> [WORK REQUEST]:
In the data below, find every line that has the string "Client", and copy it.

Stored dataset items

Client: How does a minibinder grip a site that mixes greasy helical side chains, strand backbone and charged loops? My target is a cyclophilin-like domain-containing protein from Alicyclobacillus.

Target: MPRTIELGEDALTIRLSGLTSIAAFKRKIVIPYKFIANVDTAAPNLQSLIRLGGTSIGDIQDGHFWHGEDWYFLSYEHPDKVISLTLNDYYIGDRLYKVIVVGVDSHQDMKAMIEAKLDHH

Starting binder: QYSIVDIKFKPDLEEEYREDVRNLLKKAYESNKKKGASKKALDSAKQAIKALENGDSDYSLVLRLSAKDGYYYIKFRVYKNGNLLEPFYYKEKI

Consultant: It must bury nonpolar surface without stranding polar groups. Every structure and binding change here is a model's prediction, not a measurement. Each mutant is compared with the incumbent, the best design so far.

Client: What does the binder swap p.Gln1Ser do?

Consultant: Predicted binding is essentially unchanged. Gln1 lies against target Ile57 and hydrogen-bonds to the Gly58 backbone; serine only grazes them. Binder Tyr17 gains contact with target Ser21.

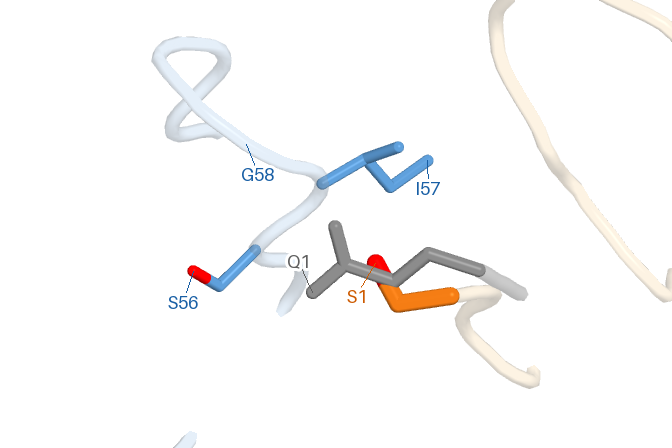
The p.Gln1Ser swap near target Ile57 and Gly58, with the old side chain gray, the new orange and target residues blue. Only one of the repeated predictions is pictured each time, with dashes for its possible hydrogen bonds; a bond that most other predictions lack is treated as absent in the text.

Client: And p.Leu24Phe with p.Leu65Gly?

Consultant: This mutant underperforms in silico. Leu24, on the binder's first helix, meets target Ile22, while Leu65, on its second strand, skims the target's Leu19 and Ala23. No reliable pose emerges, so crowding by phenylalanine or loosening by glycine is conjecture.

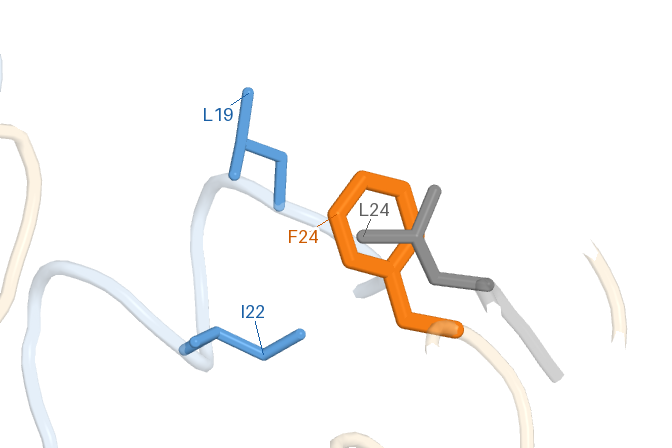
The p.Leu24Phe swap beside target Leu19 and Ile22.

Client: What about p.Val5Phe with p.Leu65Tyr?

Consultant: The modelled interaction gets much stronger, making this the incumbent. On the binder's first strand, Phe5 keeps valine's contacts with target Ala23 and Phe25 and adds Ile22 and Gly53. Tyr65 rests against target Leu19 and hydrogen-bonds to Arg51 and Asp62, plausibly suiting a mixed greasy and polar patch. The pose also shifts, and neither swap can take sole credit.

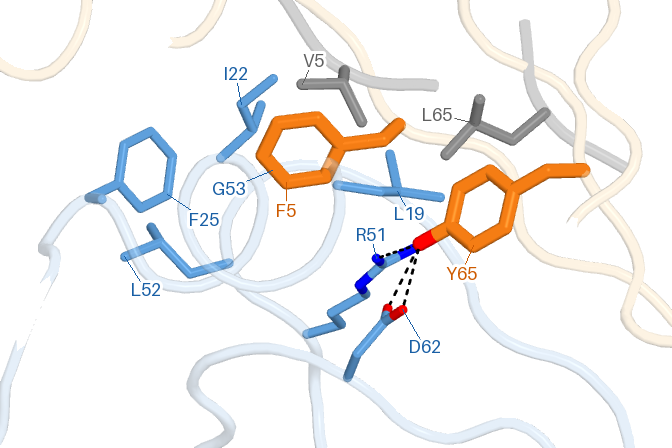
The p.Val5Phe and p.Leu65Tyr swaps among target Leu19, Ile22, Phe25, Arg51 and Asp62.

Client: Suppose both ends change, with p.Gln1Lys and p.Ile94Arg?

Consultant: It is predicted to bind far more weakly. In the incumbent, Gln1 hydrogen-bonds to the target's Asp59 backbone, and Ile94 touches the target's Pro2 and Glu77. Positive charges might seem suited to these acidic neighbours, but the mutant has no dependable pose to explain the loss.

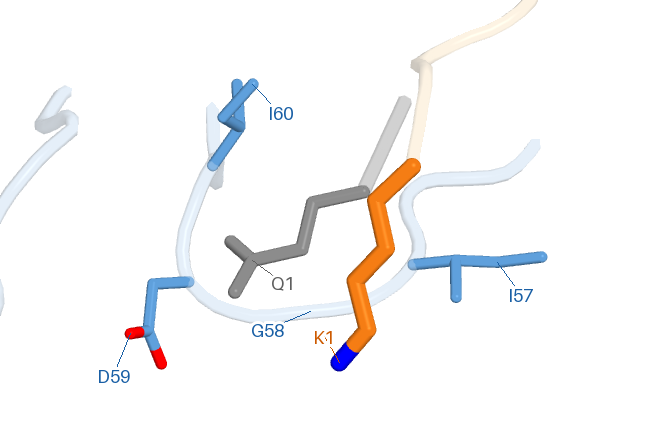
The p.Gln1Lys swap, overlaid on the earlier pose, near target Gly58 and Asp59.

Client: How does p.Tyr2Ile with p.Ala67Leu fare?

> [EXERCISE RESULT]:
Client: How does a minibinder grip a site that mixes greasy helical side chains, strand backbone and charged loops? My target is a cyclophilin-like domain-containing protein from Alicyclobacillus.
Client: What does the binder swap p.Gln1Ser do?
Client: And p.Leu24Phe with p.Leu65Gly?
Client: What about p.Val5Phe with p.Leu65Tyr?
Client: Suppose both ends change, with p.Gln1Lys and p.Ile94Arg?
Client: How does p.Tyr2Ile with p.Ala67Leu fare?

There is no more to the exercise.